*** PROVIDED DATA Section Begins ***

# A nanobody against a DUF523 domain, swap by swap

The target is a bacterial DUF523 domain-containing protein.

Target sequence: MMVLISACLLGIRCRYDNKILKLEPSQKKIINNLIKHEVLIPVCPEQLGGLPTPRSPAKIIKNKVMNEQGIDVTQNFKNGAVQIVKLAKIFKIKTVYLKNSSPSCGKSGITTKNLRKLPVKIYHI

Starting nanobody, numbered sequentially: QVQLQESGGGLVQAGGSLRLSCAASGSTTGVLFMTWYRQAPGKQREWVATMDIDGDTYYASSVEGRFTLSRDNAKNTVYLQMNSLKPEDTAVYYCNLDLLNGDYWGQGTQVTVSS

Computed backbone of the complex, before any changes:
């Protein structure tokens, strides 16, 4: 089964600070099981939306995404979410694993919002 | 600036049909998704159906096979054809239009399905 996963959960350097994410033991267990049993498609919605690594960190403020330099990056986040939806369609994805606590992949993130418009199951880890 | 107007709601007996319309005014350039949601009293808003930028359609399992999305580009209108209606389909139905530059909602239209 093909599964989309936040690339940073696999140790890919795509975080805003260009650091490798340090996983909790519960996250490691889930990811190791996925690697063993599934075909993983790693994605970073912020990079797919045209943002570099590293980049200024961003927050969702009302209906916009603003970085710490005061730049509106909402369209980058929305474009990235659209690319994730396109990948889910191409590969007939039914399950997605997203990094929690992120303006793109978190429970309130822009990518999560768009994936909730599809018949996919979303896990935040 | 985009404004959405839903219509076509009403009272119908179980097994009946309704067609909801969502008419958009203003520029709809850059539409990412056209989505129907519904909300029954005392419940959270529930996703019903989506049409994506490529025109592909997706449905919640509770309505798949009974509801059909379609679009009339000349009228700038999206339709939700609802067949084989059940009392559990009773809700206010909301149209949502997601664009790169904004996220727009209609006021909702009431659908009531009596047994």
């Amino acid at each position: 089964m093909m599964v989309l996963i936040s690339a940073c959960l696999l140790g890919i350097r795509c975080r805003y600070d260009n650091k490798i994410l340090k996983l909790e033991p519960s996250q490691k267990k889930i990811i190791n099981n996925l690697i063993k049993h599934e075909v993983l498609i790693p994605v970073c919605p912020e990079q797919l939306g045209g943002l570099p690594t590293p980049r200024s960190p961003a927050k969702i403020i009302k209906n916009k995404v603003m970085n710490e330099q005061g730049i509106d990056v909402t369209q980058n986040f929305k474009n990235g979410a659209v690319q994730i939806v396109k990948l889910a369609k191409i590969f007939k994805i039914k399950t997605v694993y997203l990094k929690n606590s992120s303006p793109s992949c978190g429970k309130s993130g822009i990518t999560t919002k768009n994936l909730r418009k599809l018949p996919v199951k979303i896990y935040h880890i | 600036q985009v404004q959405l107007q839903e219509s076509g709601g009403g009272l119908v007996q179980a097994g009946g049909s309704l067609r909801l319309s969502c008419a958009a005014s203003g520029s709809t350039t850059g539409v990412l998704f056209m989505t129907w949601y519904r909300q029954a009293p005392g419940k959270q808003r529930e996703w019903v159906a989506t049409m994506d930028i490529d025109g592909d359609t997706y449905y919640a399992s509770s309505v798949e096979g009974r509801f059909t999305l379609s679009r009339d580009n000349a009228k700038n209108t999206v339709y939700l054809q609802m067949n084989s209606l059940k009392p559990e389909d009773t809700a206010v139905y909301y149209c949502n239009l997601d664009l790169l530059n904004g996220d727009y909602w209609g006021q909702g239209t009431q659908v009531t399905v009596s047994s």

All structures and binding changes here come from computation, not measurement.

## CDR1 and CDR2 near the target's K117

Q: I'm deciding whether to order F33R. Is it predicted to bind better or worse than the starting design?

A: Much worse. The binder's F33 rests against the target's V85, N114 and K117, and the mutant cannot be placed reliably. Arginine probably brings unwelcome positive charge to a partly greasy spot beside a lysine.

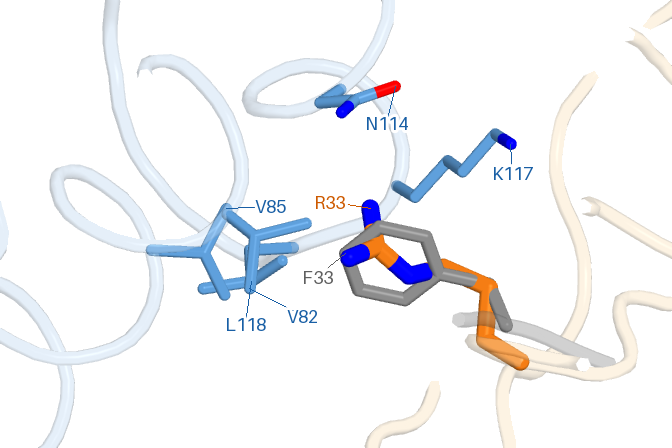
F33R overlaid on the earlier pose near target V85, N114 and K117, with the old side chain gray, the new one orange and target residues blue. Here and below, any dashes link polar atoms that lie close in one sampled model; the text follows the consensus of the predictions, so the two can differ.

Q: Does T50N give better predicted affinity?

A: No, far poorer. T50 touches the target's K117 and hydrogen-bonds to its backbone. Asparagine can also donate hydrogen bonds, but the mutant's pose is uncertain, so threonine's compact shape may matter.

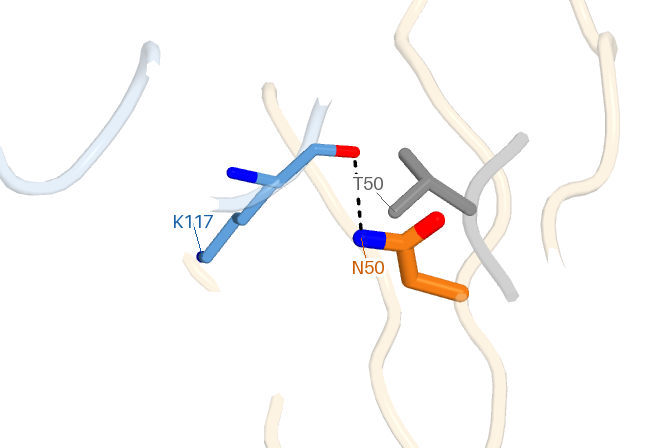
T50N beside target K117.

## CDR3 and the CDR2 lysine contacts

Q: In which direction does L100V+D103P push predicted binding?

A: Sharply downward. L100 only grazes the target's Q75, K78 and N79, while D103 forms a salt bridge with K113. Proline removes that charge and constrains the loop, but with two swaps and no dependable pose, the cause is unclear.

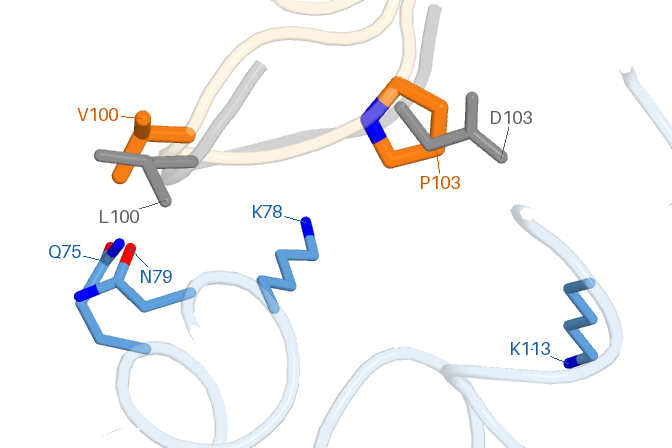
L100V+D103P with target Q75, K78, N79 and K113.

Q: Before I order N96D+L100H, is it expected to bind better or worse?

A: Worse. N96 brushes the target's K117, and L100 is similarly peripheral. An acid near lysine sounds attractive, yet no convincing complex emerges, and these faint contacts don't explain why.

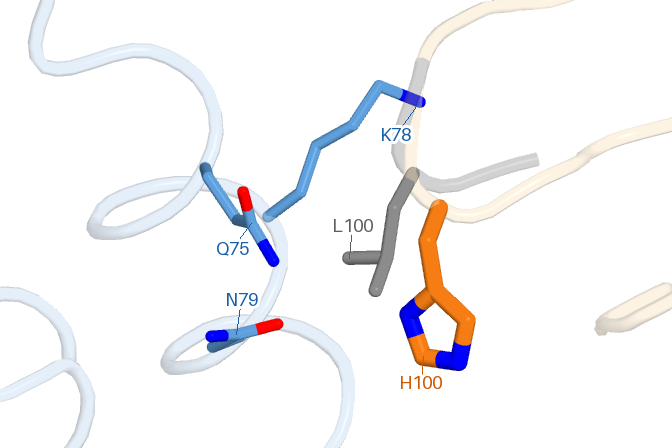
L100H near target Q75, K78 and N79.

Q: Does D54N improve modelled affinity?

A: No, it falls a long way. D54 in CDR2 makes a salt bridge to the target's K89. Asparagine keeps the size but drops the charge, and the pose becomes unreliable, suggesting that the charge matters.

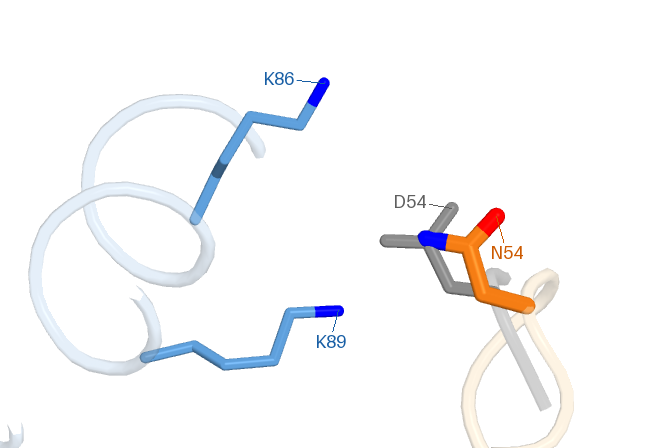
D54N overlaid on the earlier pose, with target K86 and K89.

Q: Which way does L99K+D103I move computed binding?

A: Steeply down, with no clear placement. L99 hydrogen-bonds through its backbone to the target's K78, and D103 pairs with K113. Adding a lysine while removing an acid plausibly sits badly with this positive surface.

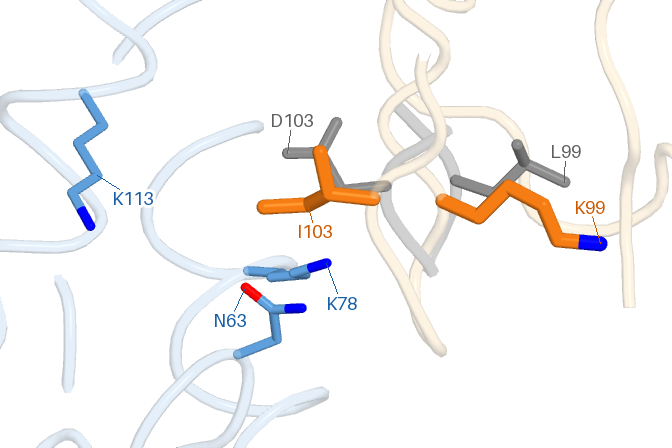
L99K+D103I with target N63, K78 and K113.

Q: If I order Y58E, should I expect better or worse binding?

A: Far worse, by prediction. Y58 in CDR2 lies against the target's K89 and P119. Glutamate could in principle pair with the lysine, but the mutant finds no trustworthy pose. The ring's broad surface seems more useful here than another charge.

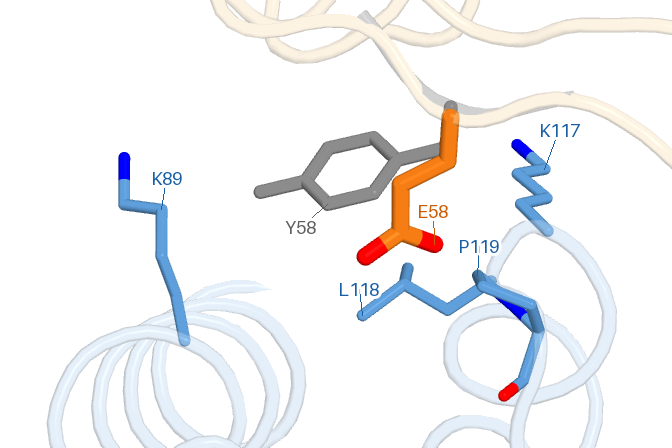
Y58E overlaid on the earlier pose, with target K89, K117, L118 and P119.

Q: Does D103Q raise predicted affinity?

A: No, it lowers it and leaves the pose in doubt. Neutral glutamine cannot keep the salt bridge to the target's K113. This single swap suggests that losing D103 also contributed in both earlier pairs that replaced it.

*** PROVIDED DATA Section Ends ***

● WHAT YOU SHOULD DO
Set down the records again exactly as they appear, leaving each picture behind.

● TASK ANSWER
# A nanobody against a DUF523 domain, swap by swap

The target is a bacterial DUF523 domain-containing protein.

Target sequence: MMVLISACLLGIRCRYDNKILKLEPSQKKIINNLIKHEVLIPVCPEQLGGLPTPRSPAKIIKNKVMNEQGIDVTQNFKNGAVQIVKLAKIFKIKTVYLKNSSPSCGKSGITTKNLRKLPVKIYHI

Starting nanobody, numbered sequentially: QVQLQESGGGLVQAGGSLRLSCAASGSTTGVLFMTWYRQAPGKQREWVATMDIDGDTYYASSVEGRFTLSRDNAKNTVYLQMNSLKPEDTAVYYCNLDLLNGDYWGQGTQVTVSS

Computed backbone of the complex, before any changes:
């Protein structure tokens, strides 16, 4: 089964600070099981939306995404979410694993919002 | 600036049909998704159906096979054809239009399905 996963959960350097994410033991267990049993498609919605690594960190403020330099990056986040939806369609994805606590992949993130418009199951880890 | 107007709601007996319309005014350039949601009293808003930028359609399992999305580009209108209606389909139905530059909602239209 093909599964989309936040690339940073696999140790890919795509975080805003260009650091490798340090996983909790519960996250490691889930990811190791996925690697063993599934075909993983790693994605970073912020990079797919045209943002570099590293980049200024961003927050969702009302209906916009603003970085710490005061730049509106909402369209980058929305474009990235659209690319994730396109990948889910191409590969007939039914399950997605997203990094929690992120303006793109978190429970309130822009990518999560768009994936909730599809018949996919979303896990935040 | 985009404004959405839903219509076509009403009272119908179980097994009946309704067609909801969502008419958009203003520029709809850059539409990412056209989505129907519904909300029954005392419940959270529930996703019903989506049409994506490529025109592909997706449905919640509770309505798949009974509801059909379609679009009339000349009228700038999206339709939700609802067949084989059940009392559990009773809700206010909301149209949502997601664009790169904004996220727009209609006021909702009431659908009531009596047994």
């Amino acid at each position: 089964m093909m599964v989309l996963i936040s690339a940073c959960l696999l140790g890919i350097r795509c975080r805003y600070d260009n650091k490798i994410l340090k996983l909790e033991p519960s996250q490691k267990k889930i990811i190791n099981n996925l690697i063993k049993h599934e075909v993983l498609i790693p994605v970073c919605p912020e990079q797919l939306g045209g943002l570099p690594t590293p980049r200024s960190p961003a927050k969702i403020i009302k209906n916009k995404v603003m970085n710490e330099q005061g730049i509106d990056v909402t369209q980058n986040f929305k474009n990235g979410a659209v690319q994730i939806v396109k990948l889910a369609k191409i590969f007939k994805i039914k399950t997605v694993y997203l990094k929690n606590s992120s303006p793109s992949c978190g429970k309130s993130g822009i990518t999560t919002k768009n994936l909730r418009k599809l018949p996919v199951k979303i896990y935040h880890i | 600036q985009v404004q959405l107007q839903e219509s076509g709601g009403g009272l119908v007996q179980a097994g009946g049909s309704l067609r909801l319309s969502c008419a958009a005014s203003g520029s709809t350039t850059g539409v990412l998704f056209m989505t129907w949601y519904r909300q029954a009293p005392g419940k959270q808003r529930e996703w019903v159906a989506t049409m994506d930028i490529d025109g592909d359609t997706y449905y919640a399992s509770s309505v798949e096979g009974r509801f059909t999305l379609s679009r009339d580009n000349a009228k700038n209108t999206v339709y939700l054809q609802m067949n084989s209606l059940k009392p559990e389909d009773t809700a206010v139905y909301y149209c949502n239009l997601d664009l790169l530059n904004g996220d727009y909602w209609g006021q909702g239209t009431q659908v009531t399905v009596s047994s």

All structures and binding changes here come from computation, not measurement.

## CDR1 and CDR2 near the target's K117

Q: I'm deciding whether to order F33R. Is it predicted to bind better or worse than the starting design?

A: Much worse. The binder's F33 rests against the target's V85, N114 and K117, and the mutant cannot be placed reliably. Arginine probably brings unwelcome positive charge to a partly greasy spot beside a lysine.

F33R overlaid on the earlier pose near target V85, N114 and K117, with the old side chain gray, the new one orange and target residues blue. Here and below, any dashes link polar atoms that lie close in one sampled model; the text follows the consensus of the predictions, so the two can differ.

Q: Does T50N give better predicted affinity?

A: No, far poorer. T50 touches the target's K117 and hydrogen-bonds to its backbone. Asparagine can also donate hydrogen bonds, but the mutant's pose is uncertain, so threonine's compact shape may matter.

T50N beside target K117.

## CDR3 and the CDR2 lysine contacts

Q: In which direction does L100V+D103P push predicted binding?

A: Sharply downward. L100 only grazes the target's Q75, K78 and N79, while D103 forms a salt bridge with K113. Proline removes that charge and constrains the loop, but with two swaps and no dependable pose, the cause is unclear.

L100V+D103P with target Q75, K78, N79 and K113.

Q: Before I order N96D+L100H, is it expected to bind better or worse?

A: Worse. N96 brushes the target's K117, and L100 is similarly peripheral. An acid near lysine sounds attractive, yet no convincing complex emerges, and these faint contacts don't explain why.

L100H near target Q75, K78 and N79.

Q: Does D54N improve modelled affinity?

A: No, it falls a long way. D54 in CDR2 makes a salt bridge to the target's K89. Asparagine keeps the size but drops the charge, and the pose becomes unreliable, suggesting that the charge matters.

D54N overlaid on the earlier pose, with target K86 and K89.

Q: Which way does L99K+D103I move computed binding?

A: Steeply down, with no clear placement. L99 hydrogen-bonds through its backbone to the target's K78, and D103 pairs with K113. Adding a lysine while removing an acid plausibly sits badly with this positive surface.

L99K+D103I with target N63, K78 and K113.

Q: If I order Y58E, should I expect better or worse binding?

A: Far worse, by prediction. Y58 in CDR2 lies against the target's K89 and P119. Glutamate could in principle pair with the lysine, but the mutant finds no trustworthy pose. The ring's broad surface seems more useful here than another charge.

Y58E overlaid on the earlier pose, with target K89, K117, L118 and P119.

Q: Does D103Q raise predicted affinity?

A: No, it lowers it and leaves the pose in doubt. Neutral glutamine cannot keep the salt bridge to the target's K113. This single swap suggests that losing D103 also contributed in both earlier pairs that replaced it.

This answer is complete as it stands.